WORK REQUIRED
Output exactly the lines that run from the top of the entries to the line holding "structure tokens, strides", including both of those lines.

MATERIAL PROVIDED
● ● ●

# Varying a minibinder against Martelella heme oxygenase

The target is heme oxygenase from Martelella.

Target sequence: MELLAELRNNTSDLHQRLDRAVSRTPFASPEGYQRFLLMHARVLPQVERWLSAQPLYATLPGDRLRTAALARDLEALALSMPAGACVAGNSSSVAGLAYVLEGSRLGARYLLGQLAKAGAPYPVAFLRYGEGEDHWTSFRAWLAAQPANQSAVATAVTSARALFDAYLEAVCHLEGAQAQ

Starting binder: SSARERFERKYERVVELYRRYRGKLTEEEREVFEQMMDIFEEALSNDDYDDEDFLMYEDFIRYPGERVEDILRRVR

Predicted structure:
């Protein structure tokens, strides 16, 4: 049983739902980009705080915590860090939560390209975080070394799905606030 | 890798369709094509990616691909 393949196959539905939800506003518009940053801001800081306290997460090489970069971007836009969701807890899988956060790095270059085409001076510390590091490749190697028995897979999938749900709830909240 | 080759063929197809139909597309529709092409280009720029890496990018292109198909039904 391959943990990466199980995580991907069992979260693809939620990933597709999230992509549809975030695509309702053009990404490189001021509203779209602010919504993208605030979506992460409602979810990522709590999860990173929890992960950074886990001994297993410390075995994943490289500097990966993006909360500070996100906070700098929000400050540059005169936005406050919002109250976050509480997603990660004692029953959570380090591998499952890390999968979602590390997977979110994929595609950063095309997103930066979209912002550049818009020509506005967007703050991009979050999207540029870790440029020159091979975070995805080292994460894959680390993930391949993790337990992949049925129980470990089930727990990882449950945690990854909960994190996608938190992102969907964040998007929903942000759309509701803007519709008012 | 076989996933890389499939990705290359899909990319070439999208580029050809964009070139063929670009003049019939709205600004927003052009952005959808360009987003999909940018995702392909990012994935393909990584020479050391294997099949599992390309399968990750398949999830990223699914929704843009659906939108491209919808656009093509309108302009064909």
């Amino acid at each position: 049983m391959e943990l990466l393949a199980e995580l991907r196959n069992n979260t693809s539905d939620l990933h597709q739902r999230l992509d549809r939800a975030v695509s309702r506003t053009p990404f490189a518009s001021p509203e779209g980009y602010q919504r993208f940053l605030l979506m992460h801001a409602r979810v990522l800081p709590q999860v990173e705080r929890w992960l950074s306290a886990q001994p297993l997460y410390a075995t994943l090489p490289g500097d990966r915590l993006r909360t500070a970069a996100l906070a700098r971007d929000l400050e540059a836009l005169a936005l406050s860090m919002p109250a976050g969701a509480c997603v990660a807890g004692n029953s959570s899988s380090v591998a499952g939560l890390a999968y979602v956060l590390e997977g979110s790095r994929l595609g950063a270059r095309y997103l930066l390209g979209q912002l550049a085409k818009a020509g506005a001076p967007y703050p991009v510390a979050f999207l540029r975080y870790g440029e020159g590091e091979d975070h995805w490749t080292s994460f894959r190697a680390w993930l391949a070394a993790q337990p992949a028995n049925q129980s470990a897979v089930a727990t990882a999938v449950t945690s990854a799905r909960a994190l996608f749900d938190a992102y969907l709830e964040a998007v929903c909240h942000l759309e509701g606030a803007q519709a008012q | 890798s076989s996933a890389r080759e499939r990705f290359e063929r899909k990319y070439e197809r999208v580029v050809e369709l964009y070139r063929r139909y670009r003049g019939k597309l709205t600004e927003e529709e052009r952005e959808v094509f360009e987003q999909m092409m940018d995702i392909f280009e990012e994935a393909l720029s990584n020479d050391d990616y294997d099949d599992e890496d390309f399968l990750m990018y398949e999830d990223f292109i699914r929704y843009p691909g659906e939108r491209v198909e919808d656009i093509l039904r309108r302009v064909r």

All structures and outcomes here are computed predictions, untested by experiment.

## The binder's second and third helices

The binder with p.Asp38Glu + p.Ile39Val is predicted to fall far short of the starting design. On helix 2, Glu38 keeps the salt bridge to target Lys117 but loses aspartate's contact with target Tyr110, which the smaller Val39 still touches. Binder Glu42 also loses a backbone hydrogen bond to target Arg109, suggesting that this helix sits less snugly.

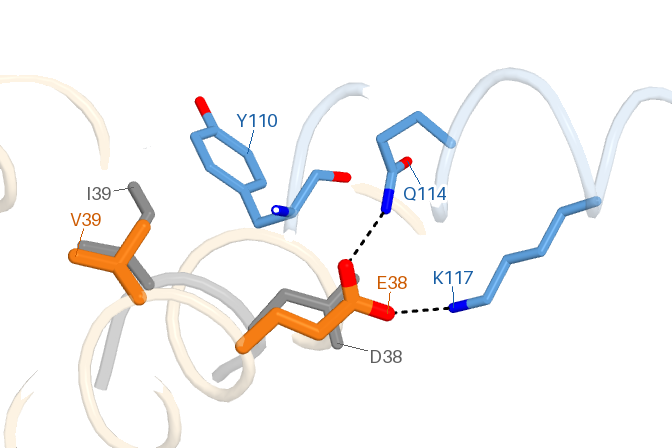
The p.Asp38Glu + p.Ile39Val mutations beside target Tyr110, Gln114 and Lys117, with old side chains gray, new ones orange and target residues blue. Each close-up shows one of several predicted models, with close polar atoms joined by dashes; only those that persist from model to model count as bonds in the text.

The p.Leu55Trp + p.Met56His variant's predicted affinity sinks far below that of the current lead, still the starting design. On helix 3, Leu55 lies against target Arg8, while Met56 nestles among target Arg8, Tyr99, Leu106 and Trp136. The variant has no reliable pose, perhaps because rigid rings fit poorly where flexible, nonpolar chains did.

● ● ●

OUTPUT FOR THIS EXERCISE
# Varying a minibinder against Martelella heme oxygenase

The target is heme oxygenase from Martelella.

Target sequence: MELLAELRNNTSDLHQRLDRAVSRTPFASPEGYQRFLLMHARVLPQVERWLSAQPLYATLPGDRLRTAALARDLEALALSMPAGACVAGNSSSVAGLAYVLEGSRLGARYLLGQLAKAGAPYPVAFLRYGEGEDHWTSFRAWLAAQPANQSAVATAVTSARALFDAYLEAVCHLEGAQAQ

Starting binder: SSARERFERKYERVVELYRRYRGKLTEEEREVFEQMMDIFEEALSNDDYDDEDFLMYEDFIRYPGERVEDILRRVR

Predicted structure:
């Protein structure tokens, strides 16, 4: 049983739902980009705080915590860090939560390209975080070394799905606030 | 890798369709094509990616691909 393949196959539905939800506003518009940053801001800081306290997460090489970069971007836009969701807890899988956060790095270059085409001076510390590091490749190697028995897979999938749900709830909240 | 080759063929197809139909597309529709092409280009720029890496990018292109198909039904 391959943990990466199980995580991907069992979260693809939620990933597709999230992509549809975030695509309702053009990404490189001021509203779209602010919504993208605030979506992460409602979810990522709590999860990173929890992960950074886990001994297993410390075995994943490289500097990966993006909360500070996100906070700098929000400050540059005169936005406050919002109250976050509480997603990660004692029953959570380090591998499952890390999968979602590390997977979110994929595609950063095309997103930066979209912002550049818009020509506005967007703050991009979050999207540029870790440029020159091979975070995805080292994460894959680390993930391949993790337990992949049925129980470990089930727990990882449950945690990854909960994190996608938190992102969907964040998007929903942000759309509701803007519709008012 | 076989996933890389499939990705290359899909990319070439999208580029050809964009070139063929670009003049019939709205600004927003052009952005959808360009987003999909940018995702392909990012994935393909990584020479050391294997099949599992390309399968990750398949999830990223699914929704843009659906939108491209919808656009093509309108302009064909």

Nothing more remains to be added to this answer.